§ ASSIGNMENT: Every record should be copied exactly, except that pictures are to be omitted.

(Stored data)
========================================================================
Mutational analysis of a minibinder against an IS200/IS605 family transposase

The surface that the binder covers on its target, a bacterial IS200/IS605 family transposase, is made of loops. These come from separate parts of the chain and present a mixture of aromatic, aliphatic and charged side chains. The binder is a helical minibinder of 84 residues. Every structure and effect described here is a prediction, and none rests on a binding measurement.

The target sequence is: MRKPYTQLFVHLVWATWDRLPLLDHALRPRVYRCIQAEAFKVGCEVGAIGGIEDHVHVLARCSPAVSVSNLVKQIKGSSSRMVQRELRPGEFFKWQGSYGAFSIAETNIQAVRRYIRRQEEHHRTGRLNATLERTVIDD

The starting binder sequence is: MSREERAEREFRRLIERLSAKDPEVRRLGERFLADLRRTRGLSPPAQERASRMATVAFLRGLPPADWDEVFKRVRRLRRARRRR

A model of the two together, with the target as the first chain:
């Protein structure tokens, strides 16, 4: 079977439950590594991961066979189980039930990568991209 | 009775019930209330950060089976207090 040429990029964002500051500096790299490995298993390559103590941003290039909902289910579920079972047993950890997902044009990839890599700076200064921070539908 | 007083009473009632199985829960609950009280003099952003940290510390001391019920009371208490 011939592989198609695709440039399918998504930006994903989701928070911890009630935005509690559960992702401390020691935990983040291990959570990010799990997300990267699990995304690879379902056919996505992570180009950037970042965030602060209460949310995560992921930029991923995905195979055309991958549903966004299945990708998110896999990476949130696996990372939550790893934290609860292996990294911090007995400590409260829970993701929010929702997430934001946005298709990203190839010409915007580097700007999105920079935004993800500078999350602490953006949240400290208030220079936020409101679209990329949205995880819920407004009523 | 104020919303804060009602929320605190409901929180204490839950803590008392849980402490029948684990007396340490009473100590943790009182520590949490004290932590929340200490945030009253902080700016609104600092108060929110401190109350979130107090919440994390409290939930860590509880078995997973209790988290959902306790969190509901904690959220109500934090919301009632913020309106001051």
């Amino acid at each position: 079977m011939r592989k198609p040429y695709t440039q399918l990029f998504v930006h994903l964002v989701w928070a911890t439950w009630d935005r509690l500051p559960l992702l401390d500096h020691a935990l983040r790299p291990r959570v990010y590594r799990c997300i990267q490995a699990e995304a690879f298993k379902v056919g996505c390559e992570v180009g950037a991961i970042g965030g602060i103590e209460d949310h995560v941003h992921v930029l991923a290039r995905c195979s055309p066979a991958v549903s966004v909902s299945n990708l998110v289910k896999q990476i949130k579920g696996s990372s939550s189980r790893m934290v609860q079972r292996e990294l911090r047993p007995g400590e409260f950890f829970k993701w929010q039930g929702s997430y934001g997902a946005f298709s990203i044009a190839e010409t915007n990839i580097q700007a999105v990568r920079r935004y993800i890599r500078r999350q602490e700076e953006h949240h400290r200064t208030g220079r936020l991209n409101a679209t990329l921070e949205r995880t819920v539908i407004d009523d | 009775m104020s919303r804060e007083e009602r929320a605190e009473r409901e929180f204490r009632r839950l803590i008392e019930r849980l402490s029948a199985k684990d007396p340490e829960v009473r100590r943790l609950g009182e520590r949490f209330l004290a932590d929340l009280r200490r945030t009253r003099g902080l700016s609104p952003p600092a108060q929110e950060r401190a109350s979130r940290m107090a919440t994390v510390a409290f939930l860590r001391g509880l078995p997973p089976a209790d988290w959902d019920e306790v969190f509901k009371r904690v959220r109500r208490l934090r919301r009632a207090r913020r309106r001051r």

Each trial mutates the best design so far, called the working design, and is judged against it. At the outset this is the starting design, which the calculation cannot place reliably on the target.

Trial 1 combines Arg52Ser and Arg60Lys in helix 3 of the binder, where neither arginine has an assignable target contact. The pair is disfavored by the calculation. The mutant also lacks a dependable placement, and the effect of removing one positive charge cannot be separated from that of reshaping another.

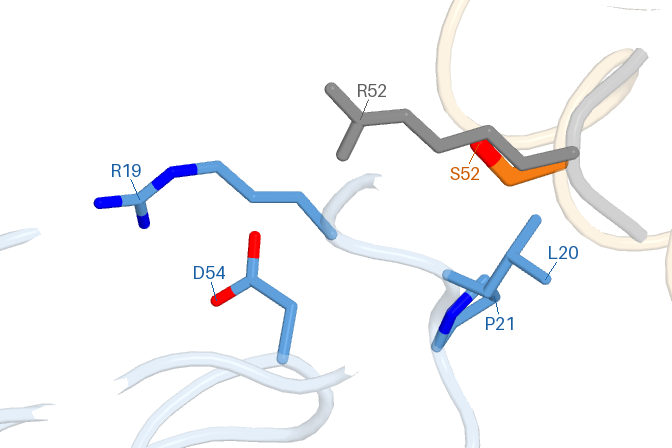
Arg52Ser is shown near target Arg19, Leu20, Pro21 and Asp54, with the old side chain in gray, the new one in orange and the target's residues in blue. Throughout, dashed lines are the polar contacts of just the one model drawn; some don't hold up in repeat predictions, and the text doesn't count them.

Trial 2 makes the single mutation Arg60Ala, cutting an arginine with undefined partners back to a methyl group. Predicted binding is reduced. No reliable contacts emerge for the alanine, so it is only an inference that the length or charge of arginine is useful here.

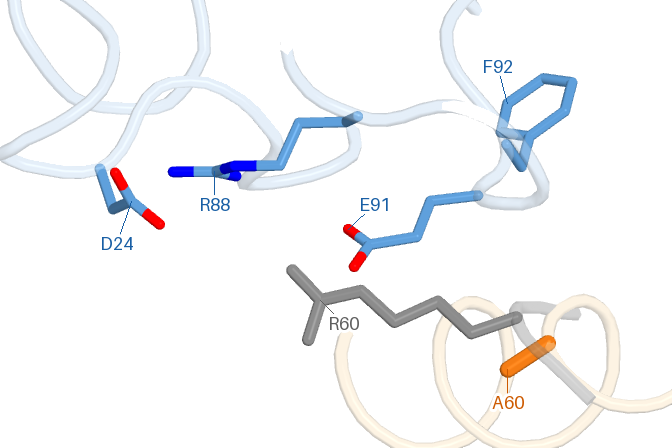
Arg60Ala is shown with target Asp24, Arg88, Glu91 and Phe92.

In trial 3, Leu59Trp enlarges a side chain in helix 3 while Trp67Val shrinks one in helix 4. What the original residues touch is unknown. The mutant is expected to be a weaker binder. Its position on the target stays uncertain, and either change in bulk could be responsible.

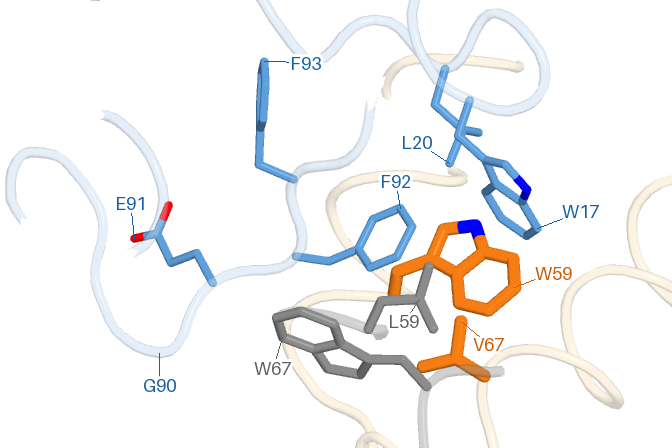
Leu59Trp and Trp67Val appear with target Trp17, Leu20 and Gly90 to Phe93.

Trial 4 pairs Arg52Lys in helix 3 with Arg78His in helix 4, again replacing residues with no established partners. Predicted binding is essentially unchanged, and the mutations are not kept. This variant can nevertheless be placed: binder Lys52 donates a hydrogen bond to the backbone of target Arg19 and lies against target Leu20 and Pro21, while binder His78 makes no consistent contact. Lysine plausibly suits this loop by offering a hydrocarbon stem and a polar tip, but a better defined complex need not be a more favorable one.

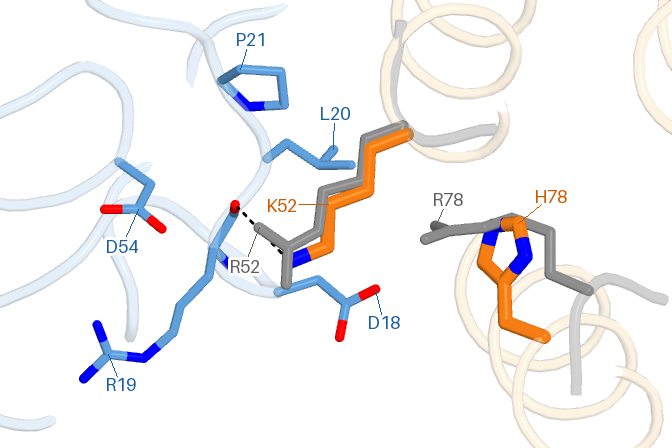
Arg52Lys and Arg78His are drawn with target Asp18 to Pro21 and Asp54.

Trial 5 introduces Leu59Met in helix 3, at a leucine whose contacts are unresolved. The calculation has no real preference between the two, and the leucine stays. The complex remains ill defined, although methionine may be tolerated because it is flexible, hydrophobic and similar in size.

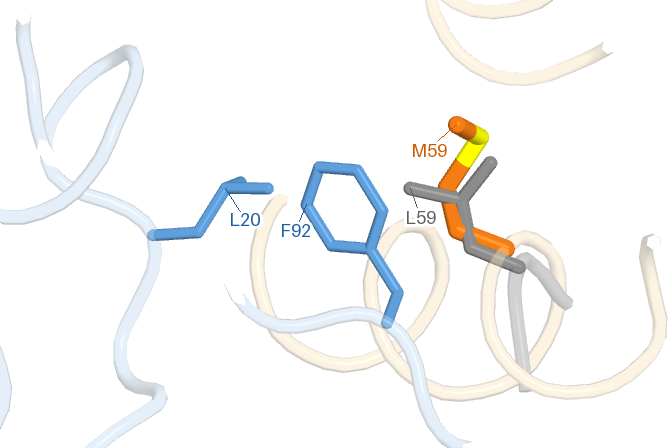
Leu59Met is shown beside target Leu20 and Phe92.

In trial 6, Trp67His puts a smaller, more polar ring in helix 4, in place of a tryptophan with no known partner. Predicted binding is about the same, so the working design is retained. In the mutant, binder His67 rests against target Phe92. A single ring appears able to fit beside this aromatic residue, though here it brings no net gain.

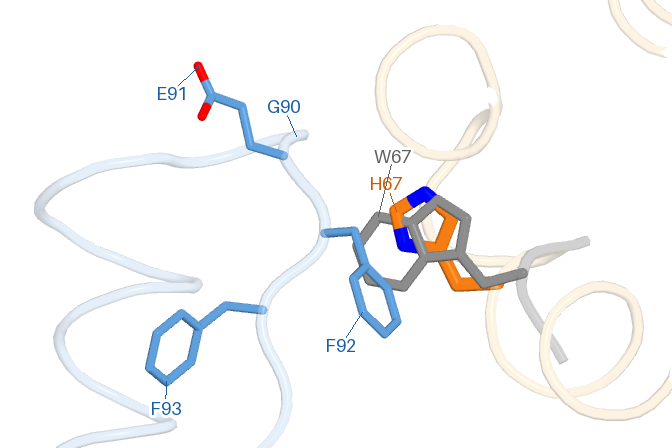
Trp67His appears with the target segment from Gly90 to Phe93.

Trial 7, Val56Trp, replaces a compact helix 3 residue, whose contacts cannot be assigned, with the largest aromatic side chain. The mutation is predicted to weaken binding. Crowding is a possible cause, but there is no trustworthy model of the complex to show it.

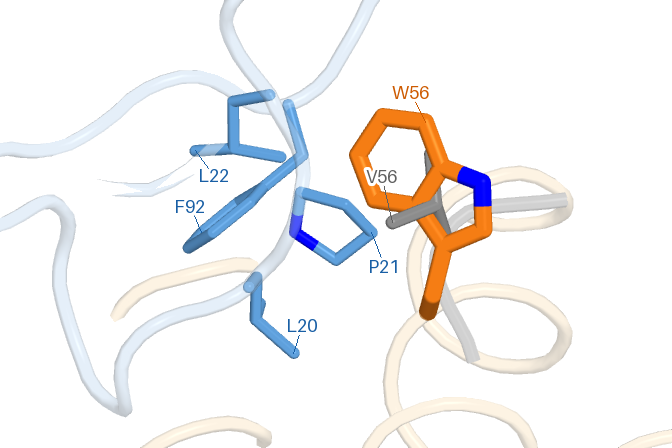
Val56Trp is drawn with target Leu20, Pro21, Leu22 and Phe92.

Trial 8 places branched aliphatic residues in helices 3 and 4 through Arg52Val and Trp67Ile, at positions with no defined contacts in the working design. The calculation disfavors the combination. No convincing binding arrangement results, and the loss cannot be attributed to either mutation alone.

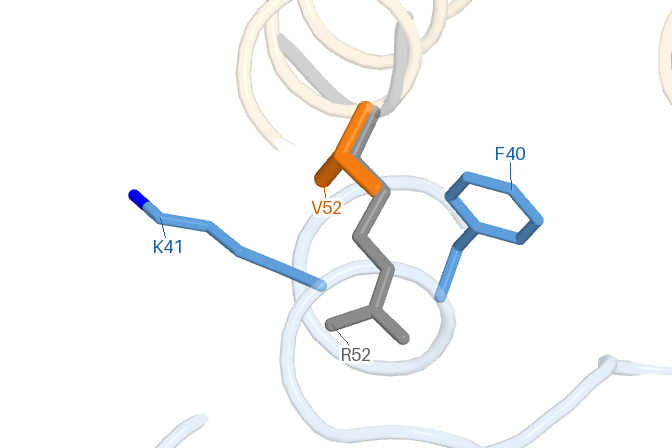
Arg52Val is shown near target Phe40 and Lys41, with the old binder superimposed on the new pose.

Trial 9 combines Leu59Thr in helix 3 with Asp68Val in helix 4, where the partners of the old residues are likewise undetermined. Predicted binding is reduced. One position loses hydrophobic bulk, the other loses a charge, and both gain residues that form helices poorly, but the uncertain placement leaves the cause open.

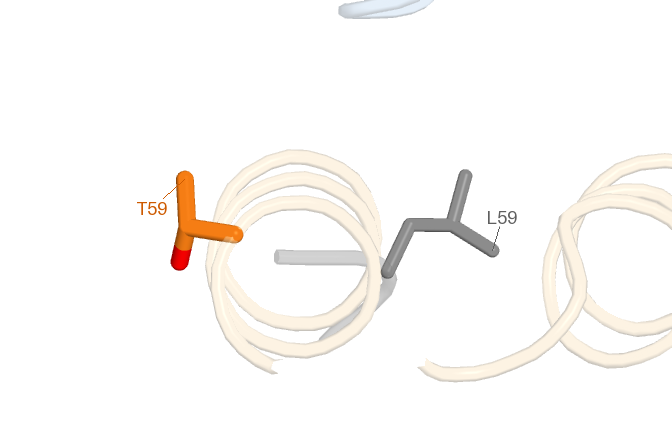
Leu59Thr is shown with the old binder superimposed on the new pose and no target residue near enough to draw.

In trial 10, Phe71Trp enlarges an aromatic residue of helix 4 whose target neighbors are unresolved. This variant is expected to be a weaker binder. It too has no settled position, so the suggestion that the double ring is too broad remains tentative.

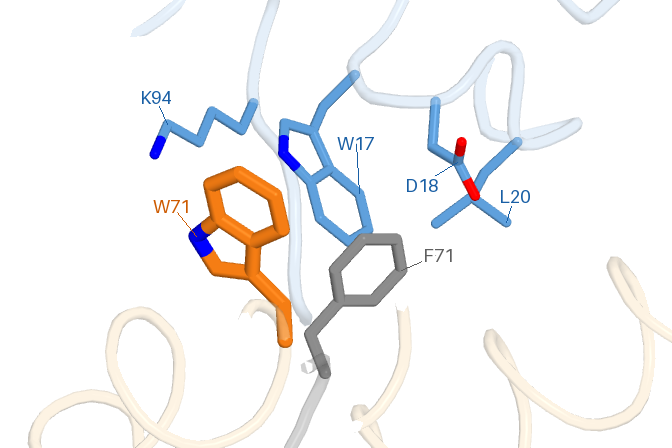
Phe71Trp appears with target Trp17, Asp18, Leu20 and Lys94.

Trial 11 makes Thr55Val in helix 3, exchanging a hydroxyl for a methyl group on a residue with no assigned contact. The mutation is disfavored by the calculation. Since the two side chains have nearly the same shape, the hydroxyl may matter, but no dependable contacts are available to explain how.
========================================================================
§ THE COMPLETED TASK:
Mutational analysis of a minibinder against an IS200/IS605 family transposase

The surface that the binder covers on its target, a bacterial IS200/IS605 family transposase, is made of loops. These come from separate parts of the chain and present a mixture of aromatic, aliphatic and charged side chains. The binder is a helical minibinder of 84 residues. Every structure and effect described here is a prediction, and none rests on a binding measurement.

The target sequence is: MRKPYTQLFVHLVWATWDRLPLLDHALRPRVYRCIQAEAFKVGCEVGAIGGIEDHVHVLARCSPAVSVSNLVKQIKGSSSRMVQRELRPGEFFKWQGSYGAFSIAETNIQAVRRYIRRQEEHHRTGRLNATLERTVIDD

The starting binder sequence is: MSREERAEREFRRLIERLSAKDPEVRRLGERFLADLRRTRGLSPPAQERASRMATVAFLRGLPPADWDEVFKRVRRLRRARRRR

A model of the two together, with the target as the first chain:
């Protein structure tokens, strides 16, 4: 079977439950590594991961066979189980039930990568991209 | 009775019930209330950060089976207090 040429990029964002500051500096790299490995298993390559103590941003290039909902289910579920079972047993950890997902044009990839890599700076200064921070539908 | 007083009473009632199985829960609950009280003099952003940290510390001391019920009371208490 011939592989198609695709440039399918998504930006994903989701928070911890009630935005509690559960992702401390020691935990983040291990959570990010799990997300990267699990995304690879379902056919996505992570180009950037970042965030602060209460949310995560992921930029991923995905195979055309991958549903966004299945990708998110896999990476949130696996990372939550790893934290609860292996990294911090007995400590409260829970993701929010929702997430934001946005298709990203190839010409915007580097700007999105920079935004993800500078999350602490953006949240400290208030220079936020409101679209990329949205995880819920407004009523 | 104020919303804060009602929320605190409901929180204490839950803590008392849980402490029948684990007396340490009473100590943790009182520590949490004290932590929340200490945030009253902080700016609104600092108060929110401190109350979130107090919440994390409290939930860590509880078995997973209790988290959902306790969190509901904690959220109500934090919301009632913020309106001051």
């Amino acid at each position: 079977m011939r592989k198609p040429y695709t440039q399918l990029f998504v930006h994903l964002v989701w928070a911890t439950w009630d935005r509690l500051p559960l992702l401390d500096h020691a935990l983040r790299p291990r959570v990010y590594r799990c997300i990267q490995a699990e995304a690879f298993k379902v056919g996505c390559e992570v180009g950037a991961i970042g965030g602060i103590e209460d949310h995560v941003h992921v930029l991923a290039r995905c195979s055309p066979a991958v549903s966004v909902s299945n990708l998110v289910k896999q990476i949130k579920g696996s990372s939550s189980r790893m934290v609860q079972r292996e990294l911090r047993p007995g400590e409260f950890f829970k993701w929010q039930g929702s997430y934001g997902a946005f298709s990203i044009a190839e010409t915007n990839i580097q700007a999105v990568r920079r935004y993800i890599r500078r999350q602490e700076e953006h949240h400290r200064t208030g220079r936020l991209n409101a679209t990329l921070e949205r995880t819920v539908i407004d009523d | 009775m104020s919303r804060e007083e009602r929320a605190e009473r409901e929180f204490r009632r839950l803590i008392e019930r849980l402490s029948a199985k684990d007396p340490e829960v009473r100590r943790l609950g009182e520590r949490f209330l004290a932590d929340l009280r200490r945030t009253r003099g902080l700016s609104p952003p600092a108060q929110e950060r401190a109350s979130r940290m107090a919440t994390v510390a409290f939930l860590r001391g509880l078995p997973p089976a209790d988290w959902d019920e306790v969190f509901k009371r904690v959220r109500r208490l934090r919301r009632a207090r913020r309106r001051r």

Each trial mutates the best design so far, called the working design, and is judged against it. At the outset this is the starting design, which the calculation cannot place reliably on the target.

Trial 1 combines Arg52Ser and Arg60Lys in helix 3 of the binder, where neither arginine has an assignable target contact. The pair is disfavored by the calculation. The mutant also lacks a dependable placement, and the effect of removing one positive charge cannot be separated from that of reshaping another.

Arg52Ser is shown near target Arg19, Leu20, Pro21 and Asp54, with the old side chain in gray, the new one in orange and the target's residues in blue. Throughout, dashed lines are the polar contacts of just the one model drawn; some don't hold up in repeat predictions, and the text doesn't count them.

Trial 2 makes the single mutation Arg60Ala, cutting an arginine with undefined partners back to a methyl group. Predicted binding is reduced. No reliable contacts emerge for the alanine, so it is only an inference that the length or charge of arginine is useful here.

Arg60Ala is shown with target Asp24, Arg88, Glu91 and Phe92.

In trial 3, Leu59Trp enlarges a side chain in helix 3 while Trp67Val shrinks one in helix 4. What the original residues touch is unknown. The mutant is expected to be a weaker binder. Its position on the target stays uncertain, and either change in bulk could be responsible.

Leu59Trp and Trp67Val appear with target Trp17, Leu20 and Gly90 to Phe93.

Trial 4 pairs Arg52Lys in helix 3 with Arg78His in helix 4, again replacing residues with no established partners. Predicted binding is essentially unchanged, and the mutations are not kept. This variant can nevertheless be placed: binder Lys52 donates a hydrogen bond to the backbone of target Arg19 and lies against target Leu20 and Pro21, while binder His78 makes no consistent contact. Lysine plausibly suits this loop by offering a hydrocarbon stem and a polar tip, but a better defined complex need not be a more favorable one.

Arg52Lys and Arg78His are drawn with target Asp18 to Pro21 and Asp54.

Trial 5 introduces Leu59Met in helix 3, at a leucine whose contacts are unresolved. The calculation has no real preference between the two, and the leucine stays. The complex remains ill defined, although methionine may be tolerated because it is flexible, hydrophobic and similar in size.

Leu59Met is shown beside target Leu20 and Phe92.

In trial 6, Trp67His puts a smaller, more polar ring in helix 4, in place of a tryptophan with no known partner. Predicted binding is about the same, so the working design is retained. In the mutant, binder His67 rests against target Phe92. A single ring appears able to fit beside this aromatic residue, though here it brings no net gain.

Trp67His appears with the target segment from Gly90 to Phe93.

Trial 7, Val56Trp, replaces a compact helix 3 residue, whose contacts cannot be assigned, with the largest aromatic side chain. The mutation is predicted to weaken binding. Crowding is a possible cause, but there is no trustworthy model of the complex to show it.

Val56Trp is drawn with target Leu20, Pro21, Leu22 and Phe92.

Trial 8 places branched aliphatic residues in helices 3 and 4 through Arg52Val and Trp67Ile, at positions with no defined contacts in the working design. The calculation disfavors the combination. No convincing binding arrangement results, and the loss cannot be attributed to either mutation alone.

Arg52Val is shown near target Phe40 and Lys41, with the old binder superimposed on the new pose.

Trial 9 combines Leu59Thr in helix 3 with Asp68Val in helix 4, where the partners of the old residues are likewise undetermined. Predicted binding is reduced. One position loses hydrophobic bulk, the other loses a charge, and both gain residues that form helices poorly, but the uncertain placement leaves the cause open.

Leu59Thr is shown with the old binder superimposed on the new pose and no target residue near enough to draw.

In trial 10, Phe71Trp enlarges an aromatic residue of helix 4 whose target neighbors are unresolved. This variant is expected to be a weaker binder. It too has no settled position, so the suggestion that the double ring is too broad remains tentative.

Phe71Trp appears with target Trp17, Asp18, Leu20 and Lys94.

Trial 11 makes Thr55Val in helix 3, exchanging a hydroxyl for a methyl group on a residue with no assigned contact. The mutation is disfavored by the calculation. Since the two side chains have nearly the same shape, the hydroxyl may matter, but no dependable contacts are available to explain how.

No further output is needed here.